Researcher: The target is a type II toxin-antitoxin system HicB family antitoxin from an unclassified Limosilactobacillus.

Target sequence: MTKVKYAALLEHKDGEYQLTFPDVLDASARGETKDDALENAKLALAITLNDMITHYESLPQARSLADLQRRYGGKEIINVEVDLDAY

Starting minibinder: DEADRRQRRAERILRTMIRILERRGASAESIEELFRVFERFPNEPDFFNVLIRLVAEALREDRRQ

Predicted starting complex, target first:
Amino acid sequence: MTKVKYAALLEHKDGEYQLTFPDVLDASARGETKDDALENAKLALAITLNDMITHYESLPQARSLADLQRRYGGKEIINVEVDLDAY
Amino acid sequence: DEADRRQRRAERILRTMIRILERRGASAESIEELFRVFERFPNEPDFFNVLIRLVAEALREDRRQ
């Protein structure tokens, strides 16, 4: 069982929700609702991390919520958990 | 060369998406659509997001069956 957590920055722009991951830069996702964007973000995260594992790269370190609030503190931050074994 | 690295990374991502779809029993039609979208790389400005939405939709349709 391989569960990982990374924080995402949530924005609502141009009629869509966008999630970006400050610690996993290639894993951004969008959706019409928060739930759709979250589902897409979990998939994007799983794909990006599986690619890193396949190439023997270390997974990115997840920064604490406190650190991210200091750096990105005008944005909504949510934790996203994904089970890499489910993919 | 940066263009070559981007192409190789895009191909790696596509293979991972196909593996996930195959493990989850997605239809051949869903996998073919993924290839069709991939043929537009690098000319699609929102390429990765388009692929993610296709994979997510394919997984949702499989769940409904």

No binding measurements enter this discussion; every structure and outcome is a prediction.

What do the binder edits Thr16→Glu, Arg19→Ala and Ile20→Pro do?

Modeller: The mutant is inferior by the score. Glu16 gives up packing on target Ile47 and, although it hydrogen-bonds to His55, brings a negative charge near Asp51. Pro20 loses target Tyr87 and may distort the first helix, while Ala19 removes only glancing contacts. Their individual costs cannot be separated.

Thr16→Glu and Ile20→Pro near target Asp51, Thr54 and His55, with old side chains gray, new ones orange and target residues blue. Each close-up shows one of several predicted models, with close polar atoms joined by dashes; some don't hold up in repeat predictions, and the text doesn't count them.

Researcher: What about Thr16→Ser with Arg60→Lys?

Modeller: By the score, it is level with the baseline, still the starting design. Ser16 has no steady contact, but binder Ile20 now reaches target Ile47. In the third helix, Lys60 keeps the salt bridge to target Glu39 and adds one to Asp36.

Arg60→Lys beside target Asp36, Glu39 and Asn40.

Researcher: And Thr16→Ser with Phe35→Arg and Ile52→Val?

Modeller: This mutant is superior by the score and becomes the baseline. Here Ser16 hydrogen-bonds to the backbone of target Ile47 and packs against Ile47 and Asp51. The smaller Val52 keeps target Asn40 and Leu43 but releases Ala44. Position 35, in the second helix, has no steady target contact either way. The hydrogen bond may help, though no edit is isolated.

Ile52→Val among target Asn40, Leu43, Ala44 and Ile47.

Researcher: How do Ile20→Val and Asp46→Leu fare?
★ ★ ★ ★ ★
About this exercise: In this exercise, you retype all of the data exactly as it appears above.

Written answer:
Researcher: The target is a type II toxin-antitoxin system HicB family antitoxin from an unclassified Limosilactobacillus.

Target sequence: MTKVKYAALLEHKDGEYQLTFPDVLDASARGETKDDALENAKLALAITLNDMITHYESLPQARSLADLQRRYGGKEIINVEVDLDAY

Starting minibinder: DEADRRQRRAERILRTMIRILERRGASAESIEELFRVFERFPNEPDFFNVLIRLVAEALREDRRQ

Predicted starting complex, target first:
Amino acid sequence: MTKVKYAALLEHKDGEYQLTFPDVLDASARGETKDDALENAKLALAITLNDMITHYESLPQARSLADLQRRYGGKEIINVEVDLDAY
Amino acid sequence: DEADRRQRRAERILRTMIRILERRGASAESIEELFRVFERFPNEPDFFNVLIRLVAEALREDRRQ
């Protein structure tokens, strides 16, 4: 069982929700609702991390919520958990 | 060369998406659509997001069956 957590920055722009991951830069996702964007973000995260594992790269370190609030503190931050074994 | 690295990374991502779809029993039609979208790389400005939405939709349709 391989569960990982990374924080995402949530924005609502141009009629869509966008999630970006400050610690996993290639894993951004969008959706019409928060739930759709979250589902897409979990998939994007799983794909990006599986690619890193396949190439023997270390997974990115997840920064604490406190650190991210200091750096990105005008944005909504949510934790996203994904089970890499489910993919 | 940066263009070559981007192409190789895009191909790696596509293979991972196909593996996930195959493990989850997605239809051949869903996998073919993924290839069709991939043929537009690098000319699609929102390429990765388009692929993610296709994979997510394919997984949702499989769940409904």

No binding measurements enter this discussion; every structure and outcome is a prediction.

What do the binder edits Thr16→Glu, Arg19→Ala and Ile20→Pro do?

Modeller: The mutant is inferior by the score. Glu16 gives up packing on target Ile47 and, although it hydrogen-bonds to His55, brings a negative charge near Asp51. Pro20 loses target Tyr87 and may distort the first helix, while Ala19 removes only glancing contacts. Their individual costs cannot be separated.

Thr16→Glu and Ile20→Pro near target Asp51, Thr54 and His55, with old side chains gray, new ones orange and target residues blue. Each close-up shows one of several predicted models, with close polar atoms joined by dashes; some don't hold up in repeat predictions, and the text doesn't count them.

Researcher: What about Thr16→Ser with Arg60→Lys?

Modeller: By the score, it is level with the baseline, still the starting design. Ser16 has no steady contact, but binder Ile20 now reaches target Ile47. In the third helix, Lys60 keeps the salt bridge to target Glu39 and adds one to Asp36.

Arg60→Lys beside target Asp36, Glu39 and Asn40.

Researcher: And Thr16→Ser with Phe35→Arg and Ile52→Val?

Modeller: This mutant is superior by the score and becomes the baseline. Here Ser16 hydrogen-bonds to the backbone of target Ile47 and packs against Ile47 and Asp51. The smaller Val52 keeps target Asn40 and Leu43 but releases Ala44. Position 35, in the second helix, has no steady target contact either way. The hydrogen bond may help, though no edit is isolated.

Ile52→Val among target Asn40, Leu43, Ala44 and Ile47.

Researcher: How do Ile20→Val and Asp46→Leu fare?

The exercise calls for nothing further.